EXERCISE AIM: Only lines with the string "MNYDSLCKYLEAKPDSRRDMPFGADTLVFKVMGKIFALVAWQADPLTVNLKVDPVEALFLRKQYPAVMAGYHMNKKHWNTVTLDGSIPDAEIQRMIDDSYGLVVKGLSKAQQDRLRMMGWMDDEA" should be returned from the data below.

SUPPLIED DATA:
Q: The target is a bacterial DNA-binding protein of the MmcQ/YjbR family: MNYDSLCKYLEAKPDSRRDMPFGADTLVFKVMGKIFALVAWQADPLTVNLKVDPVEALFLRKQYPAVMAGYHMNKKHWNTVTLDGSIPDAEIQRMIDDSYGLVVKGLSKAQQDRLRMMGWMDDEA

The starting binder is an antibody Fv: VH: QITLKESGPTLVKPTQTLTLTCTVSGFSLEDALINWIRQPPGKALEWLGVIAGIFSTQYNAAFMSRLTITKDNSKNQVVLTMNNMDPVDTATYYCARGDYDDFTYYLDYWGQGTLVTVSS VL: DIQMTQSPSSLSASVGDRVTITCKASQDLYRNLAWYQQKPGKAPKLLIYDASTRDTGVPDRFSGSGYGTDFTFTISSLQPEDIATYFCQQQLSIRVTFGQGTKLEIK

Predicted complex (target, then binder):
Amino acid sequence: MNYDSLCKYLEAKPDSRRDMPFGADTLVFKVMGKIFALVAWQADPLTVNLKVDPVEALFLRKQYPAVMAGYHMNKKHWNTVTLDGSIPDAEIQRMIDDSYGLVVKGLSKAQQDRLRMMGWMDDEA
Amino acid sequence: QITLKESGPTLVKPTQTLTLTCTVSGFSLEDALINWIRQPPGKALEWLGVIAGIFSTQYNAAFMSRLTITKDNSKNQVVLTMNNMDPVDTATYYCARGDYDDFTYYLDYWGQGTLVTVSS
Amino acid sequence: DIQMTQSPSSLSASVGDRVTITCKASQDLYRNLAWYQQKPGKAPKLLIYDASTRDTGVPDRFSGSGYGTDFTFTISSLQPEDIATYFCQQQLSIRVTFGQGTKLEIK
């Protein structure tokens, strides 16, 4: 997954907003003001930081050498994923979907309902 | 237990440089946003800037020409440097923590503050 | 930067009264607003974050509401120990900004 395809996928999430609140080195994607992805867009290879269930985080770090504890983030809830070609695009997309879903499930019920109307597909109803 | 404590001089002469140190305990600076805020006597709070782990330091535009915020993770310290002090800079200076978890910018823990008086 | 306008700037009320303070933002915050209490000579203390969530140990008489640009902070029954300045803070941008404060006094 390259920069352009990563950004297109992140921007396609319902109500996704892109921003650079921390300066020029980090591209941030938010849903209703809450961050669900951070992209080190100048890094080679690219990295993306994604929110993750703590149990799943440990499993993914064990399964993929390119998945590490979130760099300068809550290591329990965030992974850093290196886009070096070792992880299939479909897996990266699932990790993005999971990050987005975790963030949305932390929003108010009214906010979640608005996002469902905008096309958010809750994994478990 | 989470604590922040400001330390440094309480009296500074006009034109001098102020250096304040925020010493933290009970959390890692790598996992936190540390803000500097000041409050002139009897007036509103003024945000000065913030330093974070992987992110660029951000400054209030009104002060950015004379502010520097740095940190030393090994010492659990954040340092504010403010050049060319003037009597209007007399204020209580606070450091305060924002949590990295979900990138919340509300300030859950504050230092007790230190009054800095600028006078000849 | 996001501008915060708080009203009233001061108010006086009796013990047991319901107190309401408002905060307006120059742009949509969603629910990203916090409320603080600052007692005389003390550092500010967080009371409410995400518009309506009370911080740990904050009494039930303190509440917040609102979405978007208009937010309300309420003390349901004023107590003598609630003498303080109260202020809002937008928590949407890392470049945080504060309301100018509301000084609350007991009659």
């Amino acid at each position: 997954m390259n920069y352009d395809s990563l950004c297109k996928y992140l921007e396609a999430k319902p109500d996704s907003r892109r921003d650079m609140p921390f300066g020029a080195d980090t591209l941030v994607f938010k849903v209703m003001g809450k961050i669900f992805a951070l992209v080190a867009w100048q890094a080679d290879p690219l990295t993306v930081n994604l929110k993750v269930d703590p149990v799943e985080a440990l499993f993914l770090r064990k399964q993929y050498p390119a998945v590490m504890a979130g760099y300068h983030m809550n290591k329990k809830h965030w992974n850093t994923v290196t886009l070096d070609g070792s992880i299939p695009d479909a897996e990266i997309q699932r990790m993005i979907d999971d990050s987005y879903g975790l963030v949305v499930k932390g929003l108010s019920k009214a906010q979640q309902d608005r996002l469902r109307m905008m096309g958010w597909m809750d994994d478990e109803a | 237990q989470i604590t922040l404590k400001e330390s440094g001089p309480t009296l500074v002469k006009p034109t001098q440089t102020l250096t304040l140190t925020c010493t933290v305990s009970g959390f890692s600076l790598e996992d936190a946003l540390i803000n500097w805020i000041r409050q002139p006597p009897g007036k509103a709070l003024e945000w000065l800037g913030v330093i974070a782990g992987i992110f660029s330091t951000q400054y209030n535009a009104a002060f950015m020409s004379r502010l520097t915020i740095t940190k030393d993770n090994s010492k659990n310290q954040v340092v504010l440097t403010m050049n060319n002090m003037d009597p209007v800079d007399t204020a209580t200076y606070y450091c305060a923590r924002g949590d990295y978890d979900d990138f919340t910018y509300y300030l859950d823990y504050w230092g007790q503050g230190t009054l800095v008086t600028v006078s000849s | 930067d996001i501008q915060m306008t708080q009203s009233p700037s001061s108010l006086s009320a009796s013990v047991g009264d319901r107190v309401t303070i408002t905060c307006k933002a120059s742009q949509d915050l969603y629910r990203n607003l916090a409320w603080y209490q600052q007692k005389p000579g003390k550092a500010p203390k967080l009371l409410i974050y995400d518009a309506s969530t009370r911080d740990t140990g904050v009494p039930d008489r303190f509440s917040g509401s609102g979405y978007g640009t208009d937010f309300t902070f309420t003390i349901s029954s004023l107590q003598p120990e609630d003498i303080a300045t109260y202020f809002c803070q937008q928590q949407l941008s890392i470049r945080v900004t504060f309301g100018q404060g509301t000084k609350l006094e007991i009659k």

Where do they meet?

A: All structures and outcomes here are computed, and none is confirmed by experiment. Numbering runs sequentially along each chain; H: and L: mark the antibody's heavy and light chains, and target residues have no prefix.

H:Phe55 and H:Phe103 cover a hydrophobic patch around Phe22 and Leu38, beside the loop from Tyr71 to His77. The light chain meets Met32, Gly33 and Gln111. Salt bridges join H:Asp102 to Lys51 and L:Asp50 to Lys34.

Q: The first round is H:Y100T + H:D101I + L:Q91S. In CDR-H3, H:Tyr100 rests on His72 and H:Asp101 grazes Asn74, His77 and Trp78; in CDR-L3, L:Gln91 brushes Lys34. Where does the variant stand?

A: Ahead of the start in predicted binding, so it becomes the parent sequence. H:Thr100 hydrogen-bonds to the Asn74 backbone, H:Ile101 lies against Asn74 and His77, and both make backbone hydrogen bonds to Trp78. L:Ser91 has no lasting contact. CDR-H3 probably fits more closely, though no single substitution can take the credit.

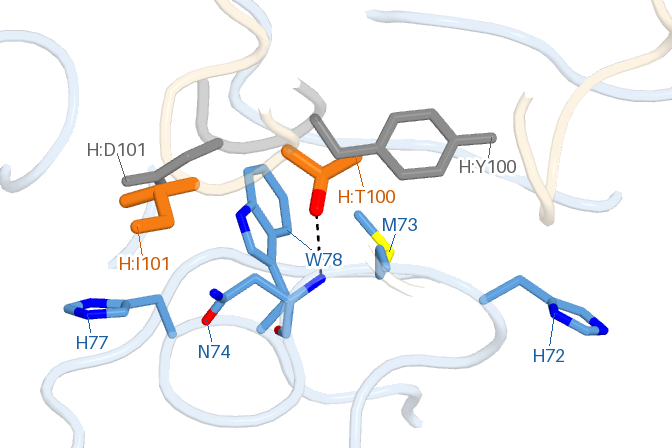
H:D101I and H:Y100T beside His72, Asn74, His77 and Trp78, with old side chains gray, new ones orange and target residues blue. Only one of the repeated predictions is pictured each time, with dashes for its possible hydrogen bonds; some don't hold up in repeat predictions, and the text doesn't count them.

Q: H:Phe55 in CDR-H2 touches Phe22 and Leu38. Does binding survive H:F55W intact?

TASK RESULT:
Q: The target is a bacterial DNA-binding protein of the MmcQ/YjbR family: MNYDSLCKYLEAKPDSRRDMPFGADTLVFKVMGKIFALVAWQADPLTVNLKVDPVEALFLRKQYPAVMAGYHMNKKHWNTVTLDGSIPDAEIQRMIDDSYGLVVKGLSKAQQDRLRMMGWMDDEA
Amino acid sequence: MNYDSLCKYLEAKPDSRRDMPFGADTLVFKVMGKIFALVAWQADPLTVNLKVDPVEALFLRKQYPAVMAGYHMNKKHWNTVTLDGSIPDAEIQRMIDDSYGLVVKGLSKAQQDRLRMMGWMDDEA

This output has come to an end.